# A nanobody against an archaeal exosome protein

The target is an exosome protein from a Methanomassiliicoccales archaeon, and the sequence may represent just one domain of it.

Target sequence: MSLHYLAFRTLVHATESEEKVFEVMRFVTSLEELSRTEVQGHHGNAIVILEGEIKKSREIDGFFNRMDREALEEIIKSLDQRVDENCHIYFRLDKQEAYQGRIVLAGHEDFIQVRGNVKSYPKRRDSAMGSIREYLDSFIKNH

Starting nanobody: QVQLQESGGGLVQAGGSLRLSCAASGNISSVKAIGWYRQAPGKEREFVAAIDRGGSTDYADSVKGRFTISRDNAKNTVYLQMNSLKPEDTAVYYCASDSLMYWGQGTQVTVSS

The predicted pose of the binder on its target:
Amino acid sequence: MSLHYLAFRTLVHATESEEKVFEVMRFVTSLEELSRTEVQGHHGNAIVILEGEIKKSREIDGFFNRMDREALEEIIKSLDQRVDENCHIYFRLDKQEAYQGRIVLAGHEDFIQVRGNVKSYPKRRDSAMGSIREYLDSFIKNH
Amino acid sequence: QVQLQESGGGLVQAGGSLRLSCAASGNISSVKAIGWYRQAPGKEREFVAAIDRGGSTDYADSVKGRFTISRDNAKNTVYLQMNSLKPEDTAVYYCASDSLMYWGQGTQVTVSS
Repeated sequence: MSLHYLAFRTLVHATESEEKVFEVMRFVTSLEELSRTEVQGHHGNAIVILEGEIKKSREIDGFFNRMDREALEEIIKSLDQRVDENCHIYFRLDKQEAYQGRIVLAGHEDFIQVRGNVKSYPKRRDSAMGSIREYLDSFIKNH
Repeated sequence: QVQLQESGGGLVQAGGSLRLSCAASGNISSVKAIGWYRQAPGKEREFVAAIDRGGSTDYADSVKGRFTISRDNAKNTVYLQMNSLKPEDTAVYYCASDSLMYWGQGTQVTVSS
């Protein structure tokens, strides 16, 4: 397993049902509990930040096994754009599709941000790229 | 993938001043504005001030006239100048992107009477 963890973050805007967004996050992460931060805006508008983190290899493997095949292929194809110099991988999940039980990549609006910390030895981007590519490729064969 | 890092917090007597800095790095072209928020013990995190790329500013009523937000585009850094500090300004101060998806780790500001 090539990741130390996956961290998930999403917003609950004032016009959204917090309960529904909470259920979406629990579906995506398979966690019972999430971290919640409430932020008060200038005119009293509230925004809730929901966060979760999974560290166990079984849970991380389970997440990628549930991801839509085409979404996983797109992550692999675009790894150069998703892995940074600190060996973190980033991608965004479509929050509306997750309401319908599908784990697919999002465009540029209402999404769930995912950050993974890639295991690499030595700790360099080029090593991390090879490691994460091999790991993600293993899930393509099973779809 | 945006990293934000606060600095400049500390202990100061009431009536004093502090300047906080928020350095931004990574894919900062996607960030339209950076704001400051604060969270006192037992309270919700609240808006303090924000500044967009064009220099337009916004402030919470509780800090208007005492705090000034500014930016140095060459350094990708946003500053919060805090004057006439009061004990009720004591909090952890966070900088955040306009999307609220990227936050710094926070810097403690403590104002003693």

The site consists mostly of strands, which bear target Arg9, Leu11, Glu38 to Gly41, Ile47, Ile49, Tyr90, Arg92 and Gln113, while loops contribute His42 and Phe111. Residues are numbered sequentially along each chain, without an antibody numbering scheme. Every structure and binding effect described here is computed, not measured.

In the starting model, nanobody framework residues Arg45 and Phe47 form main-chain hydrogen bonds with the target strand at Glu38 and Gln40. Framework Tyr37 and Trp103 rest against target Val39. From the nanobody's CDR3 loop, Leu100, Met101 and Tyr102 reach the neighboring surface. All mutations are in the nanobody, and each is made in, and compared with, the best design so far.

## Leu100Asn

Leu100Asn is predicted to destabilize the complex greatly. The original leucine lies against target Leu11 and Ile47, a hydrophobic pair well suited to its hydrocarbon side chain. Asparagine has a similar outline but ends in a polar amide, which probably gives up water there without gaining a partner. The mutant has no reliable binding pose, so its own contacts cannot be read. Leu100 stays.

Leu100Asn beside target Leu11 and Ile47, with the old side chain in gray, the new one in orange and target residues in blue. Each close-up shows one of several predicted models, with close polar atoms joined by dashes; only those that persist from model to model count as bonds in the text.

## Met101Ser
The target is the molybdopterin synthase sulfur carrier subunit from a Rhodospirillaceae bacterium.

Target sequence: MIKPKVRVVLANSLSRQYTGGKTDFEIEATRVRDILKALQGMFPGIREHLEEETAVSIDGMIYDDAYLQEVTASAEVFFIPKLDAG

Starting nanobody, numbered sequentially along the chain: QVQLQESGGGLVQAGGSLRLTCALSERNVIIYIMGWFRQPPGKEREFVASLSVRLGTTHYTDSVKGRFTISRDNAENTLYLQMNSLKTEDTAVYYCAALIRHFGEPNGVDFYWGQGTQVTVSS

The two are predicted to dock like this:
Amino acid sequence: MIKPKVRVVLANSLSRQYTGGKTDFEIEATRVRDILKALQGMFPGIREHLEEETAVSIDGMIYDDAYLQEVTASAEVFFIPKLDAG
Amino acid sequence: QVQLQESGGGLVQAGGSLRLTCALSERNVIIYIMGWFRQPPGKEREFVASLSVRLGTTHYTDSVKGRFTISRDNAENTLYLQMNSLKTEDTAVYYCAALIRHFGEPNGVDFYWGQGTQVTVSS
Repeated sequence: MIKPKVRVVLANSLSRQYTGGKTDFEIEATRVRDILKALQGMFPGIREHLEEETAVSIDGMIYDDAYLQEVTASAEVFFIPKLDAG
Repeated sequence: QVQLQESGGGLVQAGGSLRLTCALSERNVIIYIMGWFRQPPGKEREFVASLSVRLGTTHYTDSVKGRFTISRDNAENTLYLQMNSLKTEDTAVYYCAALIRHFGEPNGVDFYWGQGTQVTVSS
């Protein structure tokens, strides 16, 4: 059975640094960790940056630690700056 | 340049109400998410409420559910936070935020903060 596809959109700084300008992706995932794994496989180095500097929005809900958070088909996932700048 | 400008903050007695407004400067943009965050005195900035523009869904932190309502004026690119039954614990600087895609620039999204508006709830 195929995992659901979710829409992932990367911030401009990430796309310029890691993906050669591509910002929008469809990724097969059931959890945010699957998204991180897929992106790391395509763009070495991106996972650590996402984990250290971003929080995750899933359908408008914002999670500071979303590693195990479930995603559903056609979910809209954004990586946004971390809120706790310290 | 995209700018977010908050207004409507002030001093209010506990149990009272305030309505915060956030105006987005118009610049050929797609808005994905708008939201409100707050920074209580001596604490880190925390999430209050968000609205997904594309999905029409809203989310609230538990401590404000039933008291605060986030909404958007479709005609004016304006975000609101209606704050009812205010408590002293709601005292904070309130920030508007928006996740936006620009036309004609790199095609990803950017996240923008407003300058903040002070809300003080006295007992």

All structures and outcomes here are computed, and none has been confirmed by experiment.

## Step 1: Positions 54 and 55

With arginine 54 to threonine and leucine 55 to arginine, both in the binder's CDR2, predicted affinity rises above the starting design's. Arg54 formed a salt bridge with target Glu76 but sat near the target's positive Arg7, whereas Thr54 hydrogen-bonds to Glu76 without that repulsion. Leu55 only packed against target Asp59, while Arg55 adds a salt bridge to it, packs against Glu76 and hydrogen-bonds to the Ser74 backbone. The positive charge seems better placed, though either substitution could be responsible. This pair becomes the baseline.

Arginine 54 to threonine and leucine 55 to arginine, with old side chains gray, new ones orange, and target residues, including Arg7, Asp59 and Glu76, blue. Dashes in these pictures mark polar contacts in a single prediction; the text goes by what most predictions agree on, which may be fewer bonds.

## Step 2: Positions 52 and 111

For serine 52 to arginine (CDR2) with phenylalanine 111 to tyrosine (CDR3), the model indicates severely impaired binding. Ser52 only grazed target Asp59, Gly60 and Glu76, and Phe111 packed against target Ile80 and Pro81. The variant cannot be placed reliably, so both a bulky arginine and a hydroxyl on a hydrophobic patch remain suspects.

........

Action item =
Copy each line of the entries that includes the word "exosome".

Completed exercise =
# A nanobody against an archaeal exosome protein
The target is an exosome protein from a Methanomassiliicoccales archaeon, and the sequence may represent just one domain of it.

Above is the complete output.